A few rays of winter sunlight find the edge of the river bed with its drifts of meringue snow, its gloss of ice and its current of small stones.

In May, there were small rippling waterfalls and gurgling music all up and down the length of the little hillside river, and I passed many happy (and soggy) hours engaged in a favorite activity which has come to be known among my clan as "tuning the waterfalls". Attired in high rubber boots and with hoe in hand, I traveled the length and breadth of the little river now and again, removing leaves, sticks and other debris so that the water could sing as it so clearly wished to sing on its merry way downhill.

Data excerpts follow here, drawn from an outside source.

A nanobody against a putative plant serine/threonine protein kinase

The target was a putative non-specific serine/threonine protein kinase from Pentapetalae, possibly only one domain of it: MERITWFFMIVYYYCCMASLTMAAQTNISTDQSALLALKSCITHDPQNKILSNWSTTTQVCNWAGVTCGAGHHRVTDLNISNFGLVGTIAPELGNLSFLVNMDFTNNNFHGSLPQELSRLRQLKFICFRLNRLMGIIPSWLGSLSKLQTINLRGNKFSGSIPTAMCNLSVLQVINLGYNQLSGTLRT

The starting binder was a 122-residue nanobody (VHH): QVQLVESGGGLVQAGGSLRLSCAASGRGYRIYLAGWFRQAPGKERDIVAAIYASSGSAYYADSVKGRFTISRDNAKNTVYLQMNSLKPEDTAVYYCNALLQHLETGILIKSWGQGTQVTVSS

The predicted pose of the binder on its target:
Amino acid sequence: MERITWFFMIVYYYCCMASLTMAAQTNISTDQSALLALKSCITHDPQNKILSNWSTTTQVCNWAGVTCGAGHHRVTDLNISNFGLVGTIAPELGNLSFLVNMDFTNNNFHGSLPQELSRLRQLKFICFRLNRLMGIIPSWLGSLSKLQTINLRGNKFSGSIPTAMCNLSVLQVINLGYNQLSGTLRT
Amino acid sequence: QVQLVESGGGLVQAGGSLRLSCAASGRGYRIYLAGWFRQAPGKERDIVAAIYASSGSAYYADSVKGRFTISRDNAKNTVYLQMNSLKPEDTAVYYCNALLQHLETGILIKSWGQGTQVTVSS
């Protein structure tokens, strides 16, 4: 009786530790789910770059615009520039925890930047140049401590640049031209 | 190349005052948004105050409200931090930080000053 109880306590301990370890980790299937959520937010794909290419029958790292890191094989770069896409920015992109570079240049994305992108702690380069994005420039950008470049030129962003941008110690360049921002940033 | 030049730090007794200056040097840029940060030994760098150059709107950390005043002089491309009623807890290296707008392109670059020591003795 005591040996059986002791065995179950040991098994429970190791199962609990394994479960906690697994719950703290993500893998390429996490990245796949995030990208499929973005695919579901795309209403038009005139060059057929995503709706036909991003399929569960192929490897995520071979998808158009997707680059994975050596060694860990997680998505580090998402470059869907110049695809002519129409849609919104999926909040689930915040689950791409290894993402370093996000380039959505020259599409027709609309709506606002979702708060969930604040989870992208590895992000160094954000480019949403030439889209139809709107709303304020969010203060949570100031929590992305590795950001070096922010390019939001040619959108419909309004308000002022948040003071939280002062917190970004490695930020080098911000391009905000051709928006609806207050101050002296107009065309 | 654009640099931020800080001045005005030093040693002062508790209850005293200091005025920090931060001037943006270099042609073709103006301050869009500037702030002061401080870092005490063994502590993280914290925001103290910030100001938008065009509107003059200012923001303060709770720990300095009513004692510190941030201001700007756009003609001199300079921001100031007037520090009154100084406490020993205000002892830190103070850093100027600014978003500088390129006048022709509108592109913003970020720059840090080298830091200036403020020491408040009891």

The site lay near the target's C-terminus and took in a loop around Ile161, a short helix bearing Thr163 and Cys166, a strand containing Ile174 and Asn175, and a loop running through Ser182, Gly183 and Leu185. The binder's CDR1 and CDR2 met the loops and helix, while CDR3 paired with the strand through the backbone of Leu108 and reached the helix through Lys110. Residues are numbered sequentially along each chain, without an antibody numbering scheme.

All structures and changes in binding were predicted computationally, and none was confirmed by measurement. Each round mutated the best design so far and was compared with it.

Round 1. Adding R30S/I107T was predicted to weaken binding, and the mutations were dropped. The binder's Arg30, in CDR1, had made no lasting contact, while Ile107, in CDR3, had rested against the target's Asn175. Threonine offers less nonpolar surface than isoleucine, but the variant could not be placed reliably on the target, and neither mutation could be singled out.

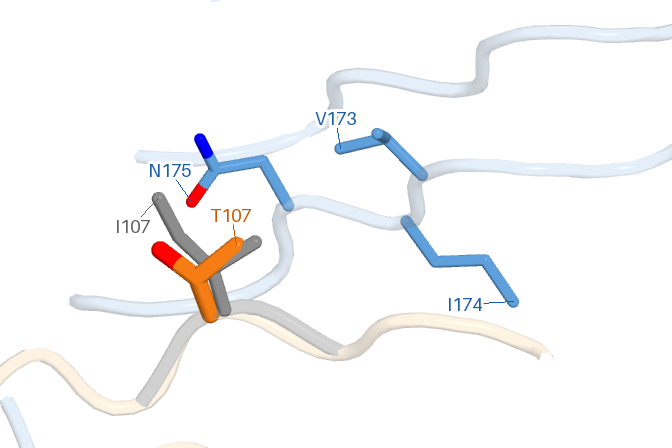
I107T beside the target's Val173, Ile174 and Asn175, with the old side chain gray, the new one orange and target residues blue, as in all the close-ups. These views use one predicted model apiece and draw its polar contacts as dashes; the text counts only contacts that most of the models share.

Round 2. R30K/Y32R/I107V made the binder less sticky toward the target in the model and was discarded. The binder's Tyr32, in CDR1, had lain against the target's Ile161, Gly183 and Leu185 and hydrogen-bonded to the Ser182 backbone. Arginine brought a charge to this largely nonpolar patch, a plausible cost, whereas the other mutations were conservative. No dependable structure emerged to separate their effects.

Tuning waterfalls is a Zen kind of activity and an exercise in mindfulness. One must stop hoeing once and a while to receive instructions from the river, and she must listen to what the water is saying. She must be truly present and engaged in the activity at hand, the simple uncluttered (or uncluttering) matter of helping the river sing. Among the small flowing movements required, there is always time for working on koans too, and one never removes all the fallen leaves, pebbles and sticks but leaves a few to act as grace notes in the wild hillside symphony. As Wendell Berry wrote:

"There are, it seems, two muses: the Muse of Inspiration, who gives us inarticulate visions and desires, and the Muse of Realization, who returns again and again to say "It is yet more difficult than you thought." This is the muse of form. It may be then that form serves us best when it works as an obstruction, to baffle us and deflect our intended course. It may be that when we no longer know what to do, we have come to our real work and when we no longer know which way to go, we have begun our real journey. The mind that is not baffled is not employed. The impeded stream is the one that sings."

Perhaps Life itself is the koan? Now there is silence, but I still hear the river singing over the stones, and for this ever baffled and oft impeded elderly female, that is a fine thing.

5 comments:

Tabor said...

It does look just like meringue, doesn't it?

judy said...

Cate, you inspire me to be my Truest Self, when you talk like that!

Anonymous said...

"The mind that is not baffled is not employed. The impeded stream is the one that sings."

That is beautiful. (And I must be fully employed!)

bev said...

Oh, that is such a beautiful photo!

Jaliya said...

Oh, dear ... I'm working a *lot* of overtime ... ;-D

Thank you, Cate. This wisdom couldn't have come at a better time.